The surface area of a hemisphere has two parts - the curved surface area (CSA) and the total surface area (TSA). The CSA is 2πr^2, while the TSA is 3πr^2, where r is the radius of the hemisphere. The volume of a hemisphere is (2/3)πr^3.

The curved surface area (CSA) of a hemisphere is the area of the curved outer surface, and it is calculated as 2πr^2. The total surface area (TSA) includes the CSA plus the area of the circular base, which is calculated as 3πr^2.

The formula for the total surface area (TSA) of a hemisphere is 3πr^2, where r is the radius of the hemisphere. This includes the curved surface area (2πr^2) plus the area of the circular base (πr^2).

The total surface area (TSA) of a hemisphere is 3πr^2 because it includes both the curved surface area (2πr^2) and the area of the circular base (πr^2).

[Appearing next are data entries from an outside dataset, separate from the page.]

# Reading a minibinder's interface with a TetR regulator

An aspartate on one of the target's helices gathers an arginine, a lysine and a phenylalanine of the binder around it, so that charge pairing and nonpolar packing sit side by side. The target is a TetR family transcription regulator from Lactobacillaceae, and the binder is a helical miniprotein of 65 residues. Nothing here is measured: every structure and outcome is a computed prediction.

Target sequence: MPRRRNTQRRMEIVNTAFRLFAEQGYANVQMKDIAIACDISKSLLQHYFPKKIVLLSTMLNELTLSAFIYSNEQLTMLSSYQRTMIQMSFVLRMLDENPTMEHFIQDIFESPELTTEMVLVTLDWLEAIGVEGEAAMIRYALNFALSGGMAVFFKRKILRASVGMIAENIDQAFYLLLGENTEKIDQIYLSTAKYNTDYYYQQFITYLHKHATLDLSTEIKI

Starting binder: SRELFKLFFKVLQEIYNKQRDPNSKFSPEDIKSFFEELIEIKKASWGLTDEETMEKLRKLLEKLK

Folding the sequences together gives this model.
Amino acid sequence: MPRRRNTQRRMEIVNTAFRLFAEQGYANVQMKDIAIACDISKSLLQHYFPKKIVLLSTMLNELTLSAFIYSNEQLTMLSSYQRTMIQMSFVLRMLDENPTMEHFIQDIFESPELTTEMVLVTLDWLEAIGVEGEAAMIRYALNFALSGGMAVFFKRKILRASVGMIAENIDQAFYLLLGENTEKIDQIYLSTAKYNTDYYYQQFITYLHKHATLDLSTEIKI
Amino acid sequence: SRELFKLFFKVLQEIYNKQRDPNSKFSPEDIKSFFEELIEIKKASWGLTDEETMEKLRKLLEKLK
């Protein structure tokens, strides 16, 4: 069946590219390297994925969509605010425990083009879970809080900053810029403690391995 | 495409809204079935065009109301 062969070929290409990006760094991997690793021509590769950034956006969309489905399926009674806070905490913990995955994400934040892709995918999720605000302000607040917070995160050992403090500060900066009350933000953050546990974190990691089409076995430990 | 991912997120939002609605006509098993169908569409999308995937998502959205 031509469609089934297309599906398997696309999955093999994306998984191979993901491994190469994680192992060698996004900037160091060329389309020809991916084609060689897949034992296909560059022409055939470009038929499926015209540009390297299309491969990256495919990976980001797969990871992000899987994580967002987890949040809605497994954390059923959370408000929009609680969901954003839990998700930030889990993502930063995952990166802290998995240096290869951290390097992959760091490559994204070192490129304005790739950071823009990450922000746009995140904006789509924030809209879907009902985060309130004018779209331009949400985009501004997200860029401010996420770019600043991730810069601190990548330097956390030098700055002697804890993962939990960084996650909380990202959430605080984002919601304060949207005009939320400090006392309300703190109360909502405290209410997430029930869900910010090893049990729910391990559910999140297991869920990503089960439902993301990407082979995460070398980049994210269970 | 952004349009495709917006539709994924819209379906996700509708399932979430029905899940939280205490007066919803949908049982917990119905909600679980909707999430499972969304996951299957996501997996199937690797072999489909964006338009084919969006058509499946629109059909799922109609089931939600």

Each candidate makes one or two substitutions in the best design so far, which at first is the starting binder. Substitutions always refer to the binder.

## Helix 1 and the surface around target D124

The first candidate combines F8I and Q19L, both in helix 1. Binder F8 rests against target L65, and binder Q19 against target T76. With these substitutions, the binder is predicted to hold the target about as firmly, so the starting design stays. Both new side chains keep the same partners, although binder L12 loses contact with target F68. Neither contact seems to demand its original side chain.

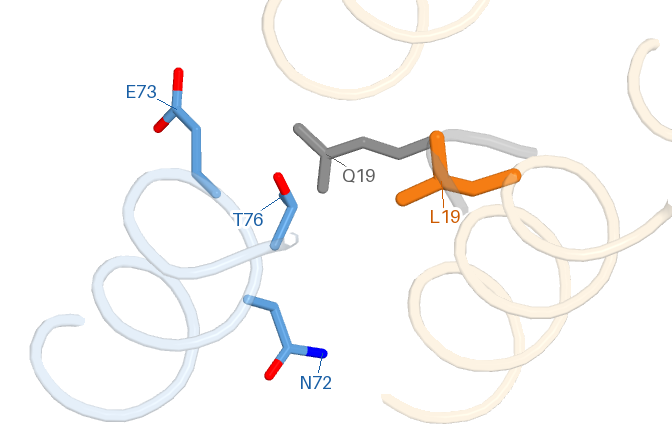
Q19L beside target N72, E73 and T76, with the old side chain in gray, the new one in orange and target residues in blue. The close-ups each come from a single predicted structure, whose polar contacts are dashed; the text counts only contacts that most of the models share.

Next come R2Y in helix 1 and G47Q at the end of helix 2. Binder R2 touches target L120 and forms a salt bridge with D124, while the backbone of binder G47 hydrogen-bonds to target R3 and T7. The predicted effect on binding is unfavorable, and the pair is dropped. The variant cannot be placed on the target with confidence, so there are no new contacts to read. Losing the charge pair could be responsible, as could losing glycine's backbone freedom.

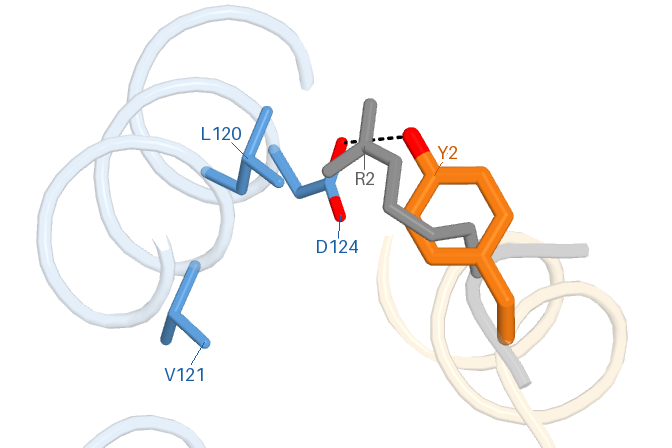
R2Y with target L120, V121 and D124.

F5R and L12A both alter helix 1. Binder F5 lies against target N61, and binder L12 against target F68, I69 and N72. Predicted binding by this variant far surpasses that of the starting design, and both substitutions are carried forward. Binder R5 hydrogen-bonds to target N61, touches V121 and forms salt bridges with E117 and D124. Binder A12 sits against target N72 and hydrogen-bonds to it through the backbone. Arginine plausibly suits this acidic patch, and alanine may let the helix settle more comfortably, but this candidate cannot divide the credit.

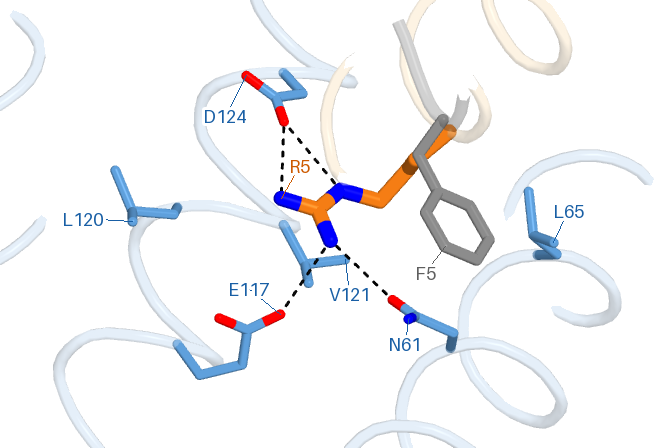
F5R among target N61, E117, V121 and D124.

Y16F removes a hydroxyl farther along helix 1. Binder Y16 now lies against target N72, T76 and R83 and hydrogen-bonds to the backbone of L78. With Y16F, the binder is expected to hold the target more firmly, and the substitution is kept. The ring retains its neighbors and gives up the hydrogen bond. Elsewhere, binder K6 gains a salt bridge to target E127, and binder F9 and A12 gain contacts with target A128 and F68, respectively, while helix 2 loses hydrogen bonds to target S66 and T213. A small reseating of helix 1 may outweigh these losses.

The TSA represents the complete outer surface area of the hemisphere.

The total surface area (TSA) of a cylinder is the sum of the curved surface area (2πrh) and the area of the two circular bases (2πr^2).

The TSA of a hemisphere is 3πr^2, where r is the radius. This includes the curved surface area (2πr^2) and the area of the circular base (πr^2).